While the rising cost of rice will hurt poor urban consumers, particularly in parts of Africa that import rice from Asia, increasing wages could help yank many Asian agricultural workers out of poverty.
“Millions of agricultural labourers stand to gain from higher wages, with potentially huge benefits for poverty reduction. But many poor households will also face higher food bills – and countries in Africa will face higher food import costs,” said Mr Kevin Watkins, director of the London-based Overseas Development Institute.
A report by the institute being released on Thursday says rice prices fell from the early 1970s to the early 2000s due to improved use of seeds, fertiliser and irrigation. But prices began to rise in 2002, and never returned to previous levels after they
spiked during the global food crisis of 2007-08, when rice prices on world markets tripled.
In early 2013, rice prices topped US$550 (S$700) per metric ton, double the level in 2000.
The report attributes the price increase to rising production costs: higher wages for labourers, more costly fuel and fertiliser, and increased stockpiling of rice by nations such as China, India and Thailand.
The amount of rice that is stored rather going to market has increased from a world total of 75 million metric tons in 2006-07, to 105 million metric tons by 2011-12, according to U.S. Department of Agriculture estimates.
India imposed tight restrictions on rice exports from late 2007 to 2011, and government-run programme in Thailand to buy rice from farmers, has diverted grains that would have been exported to public stores. China, meanwhile, has in the past two years
begun to substantial imports from a leading exporter, Vietnam.

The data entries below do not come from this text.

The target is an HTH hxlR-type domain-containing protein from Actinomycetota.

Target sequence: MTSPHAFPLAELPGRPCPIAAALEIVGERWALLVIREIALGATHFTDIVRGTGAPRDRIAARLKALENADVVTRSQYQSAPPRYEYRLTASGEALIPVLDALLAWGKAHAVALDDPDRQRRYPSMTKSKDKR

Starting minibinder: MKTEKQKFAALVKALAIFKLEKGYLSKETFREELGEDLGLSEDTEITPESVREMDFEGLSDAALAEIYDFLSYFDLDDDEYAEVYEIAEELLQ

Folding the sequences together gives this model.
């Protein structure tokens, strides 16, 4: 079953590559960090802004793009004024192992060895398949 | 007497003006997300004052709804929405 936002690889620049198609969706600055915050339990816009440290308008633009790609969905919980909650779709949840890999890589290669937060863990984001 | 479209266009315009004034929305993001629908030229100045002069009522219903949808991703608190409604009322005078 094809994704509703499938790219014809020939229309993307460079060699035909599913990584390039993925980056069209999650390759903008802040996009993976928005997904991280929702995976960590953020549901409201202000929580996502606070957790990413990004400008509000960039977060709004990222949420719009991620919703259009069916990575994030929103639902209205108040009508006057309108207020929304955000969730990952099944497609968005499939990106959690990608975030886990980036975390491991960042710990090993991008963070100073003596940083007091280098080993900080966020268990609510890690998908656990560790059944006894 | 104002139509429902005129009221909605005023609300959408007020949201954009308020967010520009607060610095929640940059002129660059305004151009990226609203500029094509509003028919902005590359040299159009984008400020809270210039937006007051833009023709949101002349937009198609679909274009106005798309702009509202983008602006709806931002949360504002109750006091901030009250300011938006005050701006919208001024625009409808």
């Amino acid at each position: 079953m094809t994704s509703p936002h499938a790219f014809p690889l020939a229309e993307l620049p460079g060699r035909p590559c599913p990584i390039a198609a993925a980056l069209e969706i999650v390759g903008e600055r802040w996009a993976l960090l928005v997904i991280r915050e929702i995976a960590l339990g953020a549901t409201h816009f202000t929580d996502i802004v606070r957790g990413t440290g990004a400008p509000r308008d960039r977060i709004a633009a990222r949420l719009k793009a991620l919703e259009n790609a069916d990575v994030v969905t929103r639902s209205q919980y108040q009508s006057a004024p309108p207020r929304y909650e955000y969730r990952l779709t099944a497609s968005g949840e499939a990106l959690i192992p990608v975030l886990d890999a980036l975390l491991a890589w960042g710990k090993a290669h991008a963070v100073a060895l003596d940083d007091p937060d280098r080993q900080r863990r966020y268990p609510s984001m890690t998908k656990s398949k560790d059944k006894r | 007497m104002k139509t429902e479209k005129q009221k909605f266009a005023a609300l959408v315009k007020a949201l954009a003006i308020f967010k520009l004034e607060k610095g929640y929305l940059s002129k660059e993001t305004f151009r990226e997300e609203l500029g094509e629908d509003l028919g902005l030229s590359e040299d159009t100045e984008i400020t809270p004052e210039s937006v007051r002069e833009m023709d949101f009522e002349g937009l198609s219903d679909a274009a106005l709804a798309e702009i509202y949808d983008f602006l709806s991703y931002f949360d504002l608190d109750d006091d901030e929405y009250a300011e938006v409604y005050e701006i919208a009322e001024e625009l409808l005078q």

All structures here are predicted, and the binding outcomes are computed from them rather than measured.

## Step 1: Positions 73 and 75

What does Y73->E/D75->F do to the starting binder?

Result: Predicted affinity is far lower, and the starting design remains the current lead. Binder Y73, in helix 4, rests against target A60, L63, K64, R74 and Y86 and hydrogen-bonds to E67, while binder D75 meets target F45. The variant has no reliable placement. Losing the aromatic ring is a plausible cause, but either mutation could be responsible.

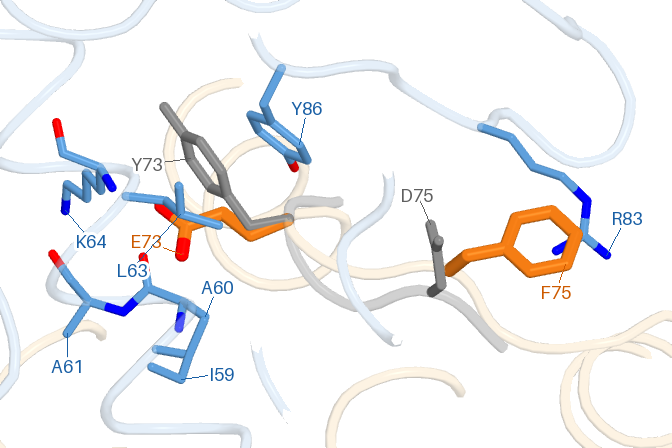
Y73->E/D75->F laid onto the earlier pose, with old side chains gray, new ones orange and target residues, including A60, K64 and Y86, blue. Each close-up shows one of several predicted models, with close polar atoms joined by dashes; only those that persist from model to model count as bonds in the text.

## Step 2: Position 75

According to 2008 figures cited by the institute, some 1.3 billion of Asia’s poor depend on rural labour for their livelihoods. But in parts of the continent, labour shortages may now be emerging, as urbanisation and the growth of manufacturing industry, particularly in China, have tempted rural workers away from the land.
Rural wages for Indian farm laborers have risen by around a third in the last five years, it says.
As the price of rice in Asia rises, parts of Latin America and Africa could capitalise by producing it both for domestic consumption and to help meet global demand. Humid, coastal West Africa has a high potential for rice production, the report says.